La obra se estaba levantando sobre el terreno de una casona donde entre 2002 y 2003 vivió Gustavo Cerati. Ese detalle -aunque no tuviera que ver en sí con el cuerpo- ayudó con su difusión y, en gran parte, en resolver el misterio cuya investigación quedó en manos del fiscal Martín López Perrando.
Fue un sobrino el que ató cabos luego de ver la noticia sobre el hallazgo de un cuerpo en una casa lindera a la que había ocupado el músico Gustavo Cerati. Los datos del NN que se iban conociendo -edad, vestimenta, sexo contextura- lo fueron convenciendo que tal vez se trataba de su tío Diego. Y no se equivocó.
Una prueba de ADN determinó sin lugar a dudas que los 150 huesos encontrados en el jardín del chalet de avenida Congreso 3742 eran los de el adolescente desaparecido en 1984.
El Equipo Argentino de Antropología Forense (EAAF) le tomó una muestra a la madre que dio un match perfecto. El padre de Diego – dedicado al venta de repuesto de autos- ya no vive. Murió en un accidente de transito. Estaba convencido de que a su hijo lo había secuestrado una secta.
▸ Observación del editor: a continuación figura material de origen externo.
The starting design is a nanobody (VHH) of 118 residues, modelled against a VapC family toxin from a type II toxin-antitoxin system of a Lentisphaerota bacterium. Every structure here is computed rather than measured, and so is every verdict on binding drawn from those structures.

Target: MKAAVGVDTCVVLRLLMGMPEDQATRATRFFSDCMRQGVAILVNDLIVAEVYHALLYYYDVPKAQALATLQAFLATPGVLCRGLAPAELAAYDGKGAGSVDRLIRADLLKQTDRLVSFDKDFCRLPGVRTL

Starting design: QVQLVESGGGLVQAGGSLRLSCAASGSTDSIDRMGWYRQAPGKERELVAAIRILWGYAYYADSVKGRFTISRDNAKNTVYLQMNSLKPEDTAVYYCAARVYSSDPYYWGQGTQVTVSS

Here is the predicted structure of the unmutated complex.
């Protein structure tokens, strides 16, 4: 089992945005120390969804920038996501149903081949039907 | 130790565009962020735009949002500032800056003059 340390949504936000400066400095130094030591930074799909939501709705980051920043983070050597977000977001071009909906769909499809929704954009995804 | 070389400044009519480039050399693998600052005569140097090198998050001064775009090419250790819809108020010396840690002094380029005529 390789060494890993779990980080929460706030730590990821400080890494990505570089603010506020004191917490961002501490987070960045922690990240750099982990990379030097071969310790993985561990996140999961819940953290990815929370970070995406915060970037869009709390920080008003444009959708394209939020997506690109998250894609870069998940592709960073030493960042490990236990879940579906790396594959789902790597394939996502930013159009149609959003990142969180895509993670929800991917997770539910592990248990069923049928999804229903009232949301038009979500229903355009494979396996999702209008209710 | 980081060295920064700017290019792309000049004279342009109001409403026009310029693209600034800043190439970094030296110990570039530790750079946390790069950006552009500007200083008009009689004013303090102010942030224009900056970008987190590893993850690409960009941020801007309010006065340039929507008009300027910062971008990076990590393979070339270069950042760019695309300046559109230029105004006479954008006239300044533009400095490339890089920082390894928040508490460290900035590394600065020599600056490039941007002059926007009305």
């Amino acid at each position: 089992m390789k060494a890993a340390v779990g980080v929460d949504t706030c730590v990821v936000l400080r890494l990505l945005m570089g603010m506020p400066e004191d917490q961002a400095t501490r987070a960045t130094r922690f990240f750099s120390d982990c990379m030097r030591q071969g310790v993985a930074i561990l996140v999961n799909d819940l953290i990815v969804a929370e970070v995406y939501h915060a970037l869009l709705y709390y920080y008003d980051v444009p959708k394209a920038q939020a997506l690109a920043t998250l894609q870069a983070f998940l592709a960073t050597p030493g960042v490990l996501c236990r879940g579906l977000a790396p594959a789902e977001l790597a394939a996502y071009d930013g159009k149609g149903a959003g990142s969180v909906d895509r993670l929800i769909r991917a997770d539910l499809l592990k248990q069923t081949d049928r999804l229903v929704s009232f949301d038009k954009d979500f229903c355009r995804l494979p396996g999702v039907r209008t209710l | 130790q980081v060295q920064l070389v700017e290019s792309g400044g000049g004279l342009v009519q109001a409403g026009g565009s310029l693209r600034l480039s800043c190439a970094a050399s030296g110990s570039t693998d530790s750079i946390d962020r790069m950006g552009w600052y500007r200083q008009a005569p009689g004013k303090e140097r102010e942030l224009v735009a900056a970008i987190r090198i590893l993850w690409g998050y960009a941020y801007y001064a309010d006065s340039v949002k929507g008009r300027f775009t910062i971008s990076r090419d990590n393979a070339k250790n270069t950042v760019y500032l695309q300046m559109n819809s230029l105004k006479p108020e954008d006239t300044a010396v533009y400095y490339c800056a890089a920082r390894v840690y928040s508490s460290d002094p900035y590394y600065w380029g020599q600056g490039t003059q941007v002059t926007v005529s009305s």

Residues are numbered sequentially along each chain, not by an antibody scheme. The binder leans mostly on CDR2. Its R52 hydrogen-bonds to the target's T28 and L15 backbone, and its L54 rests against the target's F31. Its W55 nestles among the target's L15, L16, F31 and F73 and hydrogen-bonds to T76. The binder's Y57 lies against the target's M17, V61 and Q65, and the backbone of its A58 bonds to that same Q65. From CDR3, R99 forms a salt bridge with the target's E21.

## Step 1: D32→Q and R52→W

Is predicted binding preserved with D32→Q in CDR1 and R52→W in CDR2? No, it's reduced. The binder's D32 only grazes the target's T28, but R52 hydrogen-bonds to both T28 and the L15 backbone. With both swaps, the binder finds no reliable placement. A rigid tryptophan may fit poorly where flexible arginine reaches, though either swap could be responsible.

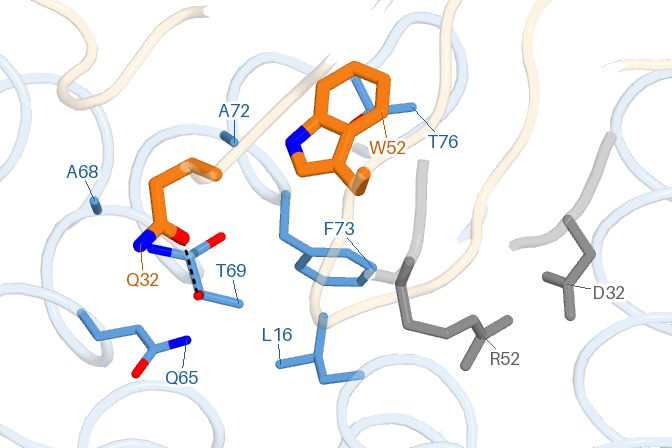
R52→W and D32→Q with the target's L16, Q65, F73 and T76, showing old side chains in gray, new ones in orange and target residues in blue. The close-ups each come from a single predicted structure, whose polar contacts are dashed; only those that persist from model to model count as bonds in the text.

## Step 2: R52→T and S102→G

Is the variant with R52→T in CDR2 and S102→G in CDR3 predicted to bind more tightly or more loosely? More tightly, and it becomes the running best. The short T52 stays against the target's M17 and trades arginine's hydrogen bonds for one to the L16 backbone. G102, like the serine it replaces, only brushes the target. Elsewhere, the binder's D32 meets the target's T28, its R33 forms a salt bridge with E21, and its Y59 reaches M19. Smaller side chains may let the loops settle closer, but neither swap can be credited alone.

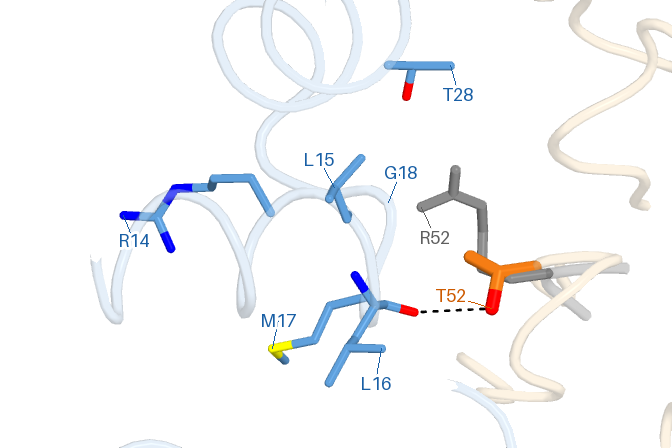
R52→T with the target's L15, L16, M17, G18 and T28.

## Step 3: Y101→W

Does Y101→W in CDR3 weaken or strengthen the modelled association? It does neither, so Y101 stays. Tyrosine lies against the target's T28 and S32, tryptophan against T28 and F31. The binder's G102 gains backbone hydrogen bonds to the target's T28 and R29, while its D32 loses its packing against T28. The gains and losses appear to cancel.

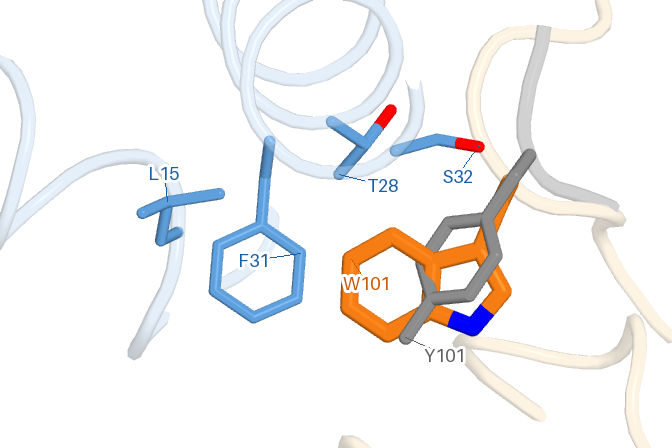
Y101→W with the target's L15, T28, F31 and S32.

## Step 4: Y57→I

Aunque todo indica que el crimen está prescripto, ahora al fiscal López Perrando le queda la trabajosa tarea de tratar de reconstruir lo que pasó. Y seguramente el primer paso será citar a los dueños del chalet donde apareció el cuerpo y que vivían allí en 1984. Se trata de una mujer ya muy anciana y de dos hijos, una mujer y un varón de apellido Graf.
Un detalle para nada menor es que la fosa donde estaba enterrado el cuerpo tenía muy poca profundidad: unos 60 centímetros. Para los investigadores, esto indica claramente que fue cavada con descuido y apuro. Eso explicaría, también, por qué se dejaron con el muerto objetos que podrían llevar a su futura identificación.
Un corbatín de colegio y una ficha de casino encontrados con el cuerpo.Un corbatín de colegio y una ficha de casino encontrados con el cuerpo.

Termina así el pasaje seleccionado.